**Description of the task**.
Return all entries word for word, but drop any images.

**Data supplied**.
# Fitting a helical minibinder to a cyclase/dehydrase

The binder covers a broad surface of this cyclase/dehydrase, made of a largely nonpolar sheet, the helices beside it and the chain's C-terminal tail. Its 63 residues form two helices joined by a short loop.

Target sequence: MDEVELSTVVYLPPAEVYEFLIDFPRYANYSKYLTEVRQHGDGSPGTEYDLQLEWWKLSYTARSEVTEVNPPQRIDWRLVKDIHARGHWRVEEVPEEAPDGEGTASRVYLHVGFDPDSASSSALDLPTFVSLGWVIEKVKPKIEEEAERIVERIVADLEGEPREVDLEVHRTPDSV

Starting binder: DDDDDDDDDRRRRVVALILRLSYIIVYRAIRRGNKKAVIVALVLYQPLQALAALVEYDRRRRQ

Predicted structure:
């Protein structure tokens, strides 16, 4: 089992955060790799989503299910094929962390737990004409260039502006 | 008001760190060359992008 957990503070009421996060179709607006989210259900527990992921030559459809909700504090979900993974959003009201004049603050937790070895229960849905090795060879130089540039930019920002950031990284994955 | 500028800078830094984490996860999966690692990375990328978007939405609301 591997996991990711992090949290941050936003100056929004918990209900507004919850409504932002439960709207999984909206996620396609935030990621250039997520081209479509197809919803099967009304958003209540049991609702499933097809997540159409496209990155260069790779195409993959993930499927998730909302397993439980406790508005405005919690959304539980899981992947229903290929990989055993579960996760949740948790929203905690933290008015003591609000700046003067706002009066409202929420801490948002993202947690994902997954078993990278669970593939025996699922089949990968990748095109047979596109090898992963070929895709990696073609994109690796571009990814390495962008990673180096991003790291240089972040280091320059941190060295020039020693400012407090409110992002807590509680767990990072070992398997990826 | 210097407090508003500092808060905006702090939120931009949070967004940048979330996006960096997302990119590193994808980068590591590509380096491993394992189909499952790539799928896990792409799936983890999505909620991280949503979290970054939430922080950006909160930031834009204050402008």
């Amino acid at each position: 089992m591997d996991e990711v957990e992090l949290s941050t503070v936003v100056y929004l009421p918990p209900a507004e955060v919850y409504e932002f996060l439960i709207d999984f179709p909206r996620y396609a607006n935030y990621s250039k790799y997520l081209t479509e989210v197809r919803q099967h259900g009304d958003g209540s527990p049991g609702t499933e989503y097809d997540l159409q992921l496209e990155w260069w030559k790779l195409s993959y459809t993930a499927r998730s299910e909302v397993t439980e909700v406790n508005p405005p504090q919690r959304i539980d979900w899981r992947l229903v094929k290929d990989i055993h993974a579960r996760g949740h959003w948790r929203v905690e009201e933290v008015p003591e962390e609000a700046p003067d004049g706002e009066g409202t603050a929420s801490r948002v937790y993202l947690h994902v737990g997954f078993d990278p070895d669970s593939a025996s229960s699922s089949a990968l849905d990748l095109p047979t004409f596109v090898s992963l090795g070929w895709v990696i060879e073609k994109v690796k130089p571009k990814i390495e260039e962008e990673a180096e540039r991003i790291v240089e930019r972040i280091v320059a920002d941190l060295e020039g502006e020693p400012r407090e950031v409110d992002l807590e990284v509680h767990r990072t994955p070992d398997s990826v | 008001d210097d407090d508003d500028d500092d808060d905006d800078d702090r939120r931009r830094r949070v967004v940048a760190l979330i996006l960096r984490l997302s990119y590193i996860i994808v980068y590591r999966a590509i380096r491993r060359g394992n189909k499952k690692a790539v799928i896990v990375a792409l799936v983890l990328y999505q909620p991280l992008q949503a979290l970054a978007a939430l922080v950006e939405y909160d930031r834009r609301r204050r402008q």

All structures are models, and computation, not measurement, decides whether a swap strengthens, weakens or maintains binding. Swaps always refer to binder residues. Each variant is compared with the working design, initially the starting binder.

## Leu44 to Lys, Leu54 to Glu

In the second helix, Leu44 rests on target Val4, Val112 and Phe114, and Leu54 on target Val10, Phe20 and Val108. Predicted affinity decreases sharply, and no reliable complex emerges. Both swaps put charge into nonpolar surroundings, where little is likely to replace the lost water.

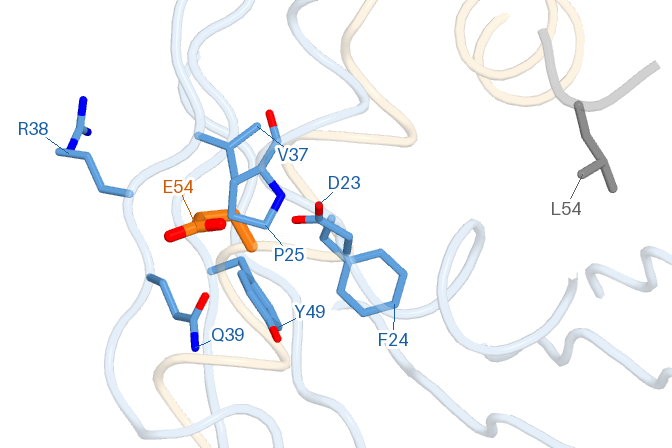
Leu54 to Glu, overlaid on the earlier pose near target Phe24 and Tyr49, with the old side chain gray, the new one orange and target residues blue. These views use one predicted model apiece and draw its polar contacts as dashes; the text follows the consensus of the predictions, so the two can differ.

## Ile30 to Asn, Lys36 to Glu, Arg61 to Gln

**Result of the task**.
# Fitting a helical minibinder to a cyclase/dehydrase

The binder covers a broad surface of this cyclase/dehydrase, made of a largely nonpolar sheet, the helices beside it and the chain's C-terminal tail. Its 63 residues form two helices joined by a short loop.

Target sequence: MDEVELSTVVYLPPAEVYEFLIDFPRYANYSKYLTEVRQHGDGSPGTEYDLQLEWWKLSYTARSEVTEVNPPQRIDWRLVKDIHARGHWRVEEVPEEAPDGEGTASRVYLHVGFDPDSASSSALDLPTFVSLGWVIEKVKPKIEEEAERIVERIVADLEGEPREVDLEVHRTPDSV

Starting binder: DDDDDDDDDRRRRVVALILRLSYIIVYRAIRRGNKKAVIVALVLYQPLQALAALVEYDRRRRQ

Predicted structure:
């Protein structure tokens, strides 16, 4: 089992955060790799989503299910094929962390737990004409260039502006 | 008001760190060359992008 957990503070009421996060179709607006989210259900527990992921030559459809909700504090979900993974959003009201004049603050937790070895229960849905090795060879130089540039930019920002950031990284994955 | 500028800078830094984490996860999966690692990375990328978007939405609301 591997996991990711992090949290941050936003100056929004918990209900507004919850409504932002439960709207999984909206996620396609935030990621250039997520081209479509197809919803099967009304958003209540049991609702499933097809997540159409496209990155260069790779195409993959993930499927998730909302397993439980406790508005405005919690959304539980899981992947229903290929990989055993579960996760949740948790929203905690933290008015003591609000700046003067706002009066409202929420801490948002993202947690994902997954078993990278669970593939025996699922089949990968990748095109047979596109090898992963070929895709990696073609994109690796571009990814390495962008990673180096991003790291240089972040280091320059941190060295020039020693400012407090409110992002807590509680767990990072070992398997990826 | 210097407090508003500092808060905006702090939120931009949070967004940048979330996006960096997302990119590193994808980068590591590509380096491993394992189909499952790539799928896990792409799936983890999505909620991280949503979290970054939430922080950006909160930031834009204050402008």
């Amino acid at each position: 089992m591997d996991e990711v957990e992090l949290s941050t503070v936003v100056y929004l009421p918990p209900a507004e955060v919850y409504e932002f996060l439960i709207d999984f179709p909206r996620y396609a607006n935030y990621s250039k790799y997520l081209t479509e989210v197809r919803q099967h259900g009304d958003g209540s527990p049991g609702t499933e989503y097809d997540l159409q992921l496209e990155w260069w030559k790779l195409s993959y459809t993930a499927r998730s299910e909302v397993t439980e909700v406790n508005p405005p504090q919690r959304i539980d979900w899981r992947l229903v094929k290929d990989i055993h993974a579960r996760g949740h959003w948790r929203v905690e009201e933290v008015p003591e962390e609000a700046p003067d004049g706002e009066g409202t603050a929420s801490r948002v937790y993202l947690h994902v737990g997954f078993d990278p070895d669970s593939a025996s229960s699922s089949a990968l849905d990748l095109p047979t004409f596109v090898s992963l090795g070929w895709v990696i060879e073609k994109v690796k130089p571009k990814i390495e260039e962008e990673a180096e540039r991003i790291v240089e930019r972040i280091v320059a920002d941190l060295e020039g502006e020693p400012r407090e950031v409110d992002l807590e990284v509680h767990r990072t994955p070992d398997s990826v | 008001d210097d407090d508003d500028d500092d808060d905006d800078d702090r939120r931009r830094r949070v967004v940048a760190l979330i996006l960096r984490l997302s990119y590193i996860i994808v980068y590591r999966a590509i380096r491993r060359g394992n189909k499952k690692a790539v799928i896990v990375a792409l799936v983890l990328y999505q909620p991280l992008q949503a979290l970054a978007a939430l922080v950006e939405y909160d930031r834009r609301r204050r402008q």

All structures are models, and computation, not measurement, decides whether a swap strengthens, weakens or maintains binding. Swaps always refer to binder residues. Each variant is compared with the working design, initially the starting binder.

## Leu44 to Lys, Leu54 to Glu

In the second helix, Leu44 rests on target Val4, Val112 and Phe114, and Leu54 on target Val10, Phe20 and Val108. Predicted affinity decreases sharply, and no reliable complex emerges. Both swaps put charge into nonpolar surroundings, where little is likely to replace the lost water.

Leu54 to Glu, overlaid on the earlier pose near target Phe24 and Tyr49, with the old side chain gray, the new one orange and target residues blue. These views use one predicted model apiece and draw its polar contacts as dashes; the text follows the consensus of the predictions, so the two can differ.

## Ile30 to Asn, Lys36 to Glu, Arg61 to Gln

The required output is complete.